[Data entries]
- Opening Delimiter -

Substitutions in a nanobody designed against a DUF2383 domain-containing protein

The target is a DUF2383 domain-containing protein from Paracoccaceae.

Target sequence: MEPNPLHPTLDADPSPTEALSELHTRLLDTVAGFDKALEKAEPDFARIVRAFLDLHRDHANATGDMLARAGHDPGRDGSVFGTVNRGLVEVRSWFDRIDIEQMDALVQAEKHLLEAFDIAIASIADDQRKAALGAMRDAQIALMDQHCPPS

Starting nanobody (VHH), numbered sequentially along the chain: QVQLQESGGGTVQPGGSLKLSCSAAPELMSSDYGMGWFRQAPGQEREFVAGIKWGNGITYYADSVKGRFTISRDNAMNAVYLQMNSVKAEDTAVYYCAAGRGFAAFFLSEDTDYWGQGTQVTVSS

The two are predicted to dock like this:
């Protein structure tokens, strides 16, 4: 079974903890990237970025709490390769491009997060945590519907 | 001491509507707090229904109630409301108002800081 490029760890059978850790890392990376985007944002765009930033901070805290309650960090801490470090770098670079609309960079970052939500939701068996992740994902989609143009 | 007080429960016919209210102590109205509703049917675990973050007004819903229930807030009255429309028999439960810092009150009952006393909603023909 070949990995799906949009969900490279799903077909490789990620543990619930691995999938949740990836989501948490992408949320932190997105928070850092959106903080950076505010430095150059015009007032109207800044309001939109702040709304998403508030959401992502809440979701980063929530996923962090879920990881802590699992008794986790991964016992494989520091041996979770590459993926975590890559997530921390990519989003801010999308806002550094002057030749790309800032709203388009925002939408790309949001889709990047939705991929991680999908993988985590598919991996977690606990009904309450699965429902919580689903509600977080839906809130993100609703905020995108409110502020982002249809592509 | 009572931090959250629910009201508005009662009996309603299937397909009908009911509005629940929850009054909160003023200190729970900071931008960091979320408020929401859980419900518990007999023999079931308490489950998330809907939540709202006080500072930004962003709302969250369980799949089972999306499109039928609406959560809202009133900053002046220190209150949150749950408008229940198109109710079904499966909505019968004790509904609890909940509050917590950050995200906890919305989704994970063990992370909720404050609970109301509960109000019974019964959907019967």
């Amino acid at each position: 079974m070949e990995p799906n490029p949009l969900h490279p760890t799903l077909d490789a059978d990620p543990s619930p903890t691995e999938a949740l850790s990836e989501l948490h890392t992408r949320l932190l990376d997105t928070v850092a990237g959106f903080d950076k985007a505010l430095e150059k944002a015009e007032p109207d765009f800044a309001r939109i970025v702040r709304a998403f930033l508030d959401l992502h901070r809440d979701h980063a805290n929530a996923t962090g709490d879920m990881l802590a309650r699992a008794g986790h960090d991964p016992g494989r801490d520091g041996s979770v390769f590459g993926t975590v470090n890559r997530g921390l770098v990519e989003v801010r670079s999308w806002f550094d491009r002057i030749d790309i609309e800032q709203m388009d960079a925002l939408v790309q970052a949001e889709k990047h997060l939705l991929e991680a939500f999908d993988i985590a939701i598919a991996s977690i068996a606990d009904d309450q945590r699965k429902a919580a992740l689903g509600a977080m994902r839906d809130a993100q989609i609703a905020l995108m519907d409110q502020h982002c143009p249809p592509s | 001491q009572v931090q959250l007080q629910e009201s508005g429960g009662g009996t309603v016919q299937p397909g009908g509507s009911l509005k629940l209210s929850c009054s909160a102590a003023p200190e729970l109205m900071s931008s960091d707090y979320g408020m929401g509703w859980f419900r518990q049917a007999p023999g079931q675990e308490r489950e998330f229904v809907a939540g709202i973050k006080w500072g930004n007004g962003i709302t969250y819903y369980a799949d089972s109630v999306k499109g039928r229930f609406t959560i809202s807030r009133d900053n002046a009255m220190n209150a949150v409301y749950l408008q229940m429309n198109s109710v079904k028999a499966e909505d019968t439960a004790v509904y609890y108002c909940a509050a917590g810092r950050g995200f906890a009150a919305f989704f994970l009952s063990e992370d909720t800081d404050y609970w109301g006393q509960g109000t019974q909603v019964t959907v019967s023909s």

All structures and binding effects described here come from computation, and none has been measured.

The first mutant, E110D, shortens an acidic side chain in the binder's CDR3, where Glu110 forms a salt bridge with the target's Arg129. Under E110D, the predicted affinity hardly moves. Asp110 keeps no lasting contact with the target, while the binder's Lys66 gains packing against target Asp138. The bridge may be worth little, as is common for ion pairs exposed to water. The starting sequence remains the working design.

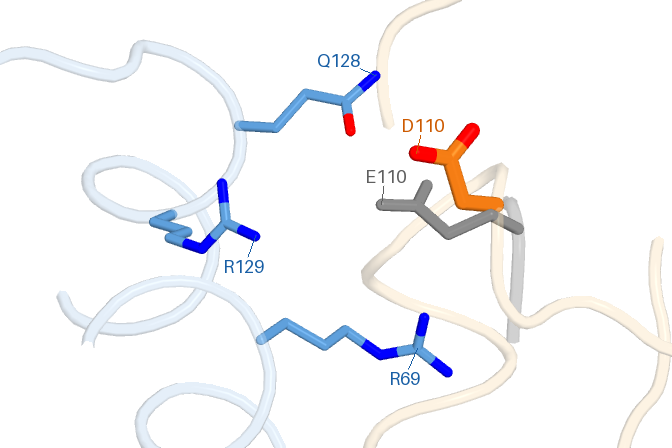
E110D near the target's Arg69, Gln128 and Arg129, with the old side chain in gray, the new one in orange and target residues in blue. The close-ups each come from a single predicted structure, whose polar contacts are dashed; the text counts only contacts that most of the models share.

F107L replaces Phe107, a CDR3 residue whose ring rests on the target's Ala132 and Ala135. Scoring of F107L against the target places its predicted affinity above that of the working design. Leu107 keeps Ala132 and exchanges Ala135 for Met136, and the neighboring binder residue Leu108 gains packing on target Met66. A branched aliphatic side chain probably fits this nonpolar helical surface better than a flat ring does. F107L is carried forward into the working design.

- Closing Delimiter -

_ASSIGNED TASK_
Exclude all images, then retype the records above without alteration.

_EXPECTED OUTPUT_
Substitutions in a nanobody designed against a DUF2383 domain-containing protein

The target is a DUF2383 domain-containing protein from Paracoccaceae.

Target sequence: MEPNPLHPTLDADPSPTEALSELHTRLLDTVAGFDKALEKAEPDFARIVRAFLDLHRDHANATGDMLARAGHDPGRDGSVFGTVNRGLVEVRSWFDRIDIEQMDALVQAEKHLLEAFDIAIASIADDQRKAALGAMRDAQIALMDQHCPPS

Starting nanobody (VHH), numbered sequentially along the chain: QVQLQESGGGTVQPGGSLKLSCSAAPELMSSDYGMGWFRQAPGQEREFVAGIKWGNGITYYADSVKGRFTISRDNAMNAVYLQMNSVKAEDTAVYYCAAGRGFAAFFLSEDTDYWGQGTQVTVSS

The two are predicted to dock like this:
């Protein structure tokens, strides 16, 4: 079974903890990237970025709490390769491009997060945590519907 | 001491509507707090229904109630409301108002800081 490029760890059978850790890392990376985007944002765009930033901070805290309650960090801490470090770098670079609309960079970052939500939701068996992740994902989609143009 | 007080429960016919209210102590109205509703049917675990973050007004819903229930807030009255429309028999439960810092009150009952006393909603023909 070949990995799906949009969900490279799903077909490789990620543990619930691995999938949740990836989501948490992408949320932190997105928070850092959106903080950076505010430095150059015009007032109207800044309001939109702040709304998403508030959401992502809440979701980063929530996923962090879920990881802590699992008794986790991964016992494989520091041996979770590459993926975590890559997530921390990519989003801010999308806002550094002057030749790309800032709203388009925002939408790309949001889709990047939705991929991680999908993988985590598919991996977690606990009904309450699965429902919580689903509600977080839906809130993100609703905020995108409110502020982002249809592509 | 009572931090959250629910009201508005009662009996309603299937397909009908009911509005629940929850009054909160003023200190729970900071931008960091979320408020929401859980419900518990007999023999079931308490489950998330809907939540709202006080500072930004962003709302969250369980799949089972999306499109039928609406959560809202009133900053002046220190209150949150749950408008229940198109109710079904499966909505019968004790509904609890909940509050917590950050995200906890919305989704994970063990992370909720404050609970109301509960109000019974019964959907019967």
């Amino acid at each position: 079974m070949e990995p799906n490029p949009l969900h490279p760890t799903l077909d490789a059978d990620p543990s619930p903890t691995e999938a949740l850790s990836e989501l948490h890392t992408r949320l932190l990376d997105t928070v850092a990237g959106f903080d950076k985007a505010l430095e150059k944002a015009e007032p109207d765009f800044a309001r939109i970025v702040r709304a998403f930033l508030d959401l992502h901070r809440d979701h980063a805290n929530a996923t962090g709490d879920m990881l802590a309650r699992a008794g986790h960090d991964p016992g494989r801490d520091g041996s979770v390769f590459g993926t975590v470090n890559r997530g921390l770098v990519e989003v801010r670079s999308w806002f550094d491009r002057i030749d790309i609309e800032q709203m388009d960079a925002l939408v790309q970052a949001e889709k990047h997060l939705l991929e991680a939500f999908d993988i985590a939701i598919a991996s977690i068996a606990d009904d309450q945590r699965k429902a919580a992740l689903g509600a977080m994902r839906d809130a993100q989609i609703a905020l995108m519907d409110q502020h982002c143009p249809p592509s | 001491q009572v931090q959250l007080q629910e009201s508005g429960g009662g009996t309603v016919q299937p397909g009908g509507s009911l509005k629940l209210s929850c009054s909160a102590a003023p200190e729970l109205m900071s931008s960091d707090y979320g408020m929401g509703w859980f419900r518990q049917a007999p023999g079931q675990e308490r489950e998330f229904v809907a939540g709202i973050k006080w500072g930004n007004g962003i709302t969250y819903y369980a799949d089972s109630v999306k499109g039928r229930f609406t959560i809202s807030r009133d900053n002046a009255m220190n209150a949150v409301y749950l408008q229940m429309n198109s109710v079904k028999a499966e909505d019968t439960a004790v509904y609890y108002c909940a509050a917590g810092r950050g995200f906890a009150a919305f989704f994970l009952s063990e992370d909720t800081d404050y609970w109301g006393q509960g109000t019974q909603v019964t959907v019967s023909s």

All structures and binding effects described here come from computation, and none has been measured.

The first mutant, E110D, shortens an acidic side chain in the binder's CDR3, where Glu110 forms a salt bridge with the target's Arg129. Under E110D, the predicted affinity hardly moves. Asp110 keeps no lasting contact with the target, while the binder's Lys66 gains packing against target Asp138. The bridge may be worth little, as is common for ion pairs exposed to water. The starting sequence remains the working design.

E110D near the target's Arg69, Gln128 and Arg129, with the old side chain in gray, the new one in orange and target residues in blue. The close-ups each come from a single predicted structure, whose polar contacts are dashed; the text counts only contacts that most of the models share.

F107L replaces Phe107, a CDR3 residue whose ring rests on the target's Ala132 and Ala135. Scoring of F107L against the target places its predicted affinity above that of the working design. Leu107 keeps Ala132 and exchanges Ala135 for Met136, and the neighboring binder residue Leu108 gains packing on target Met66. A branched aliphatic side chain probably fits this nonpolar helical surface better than a flat ring does. F107L is carried forward into the working design.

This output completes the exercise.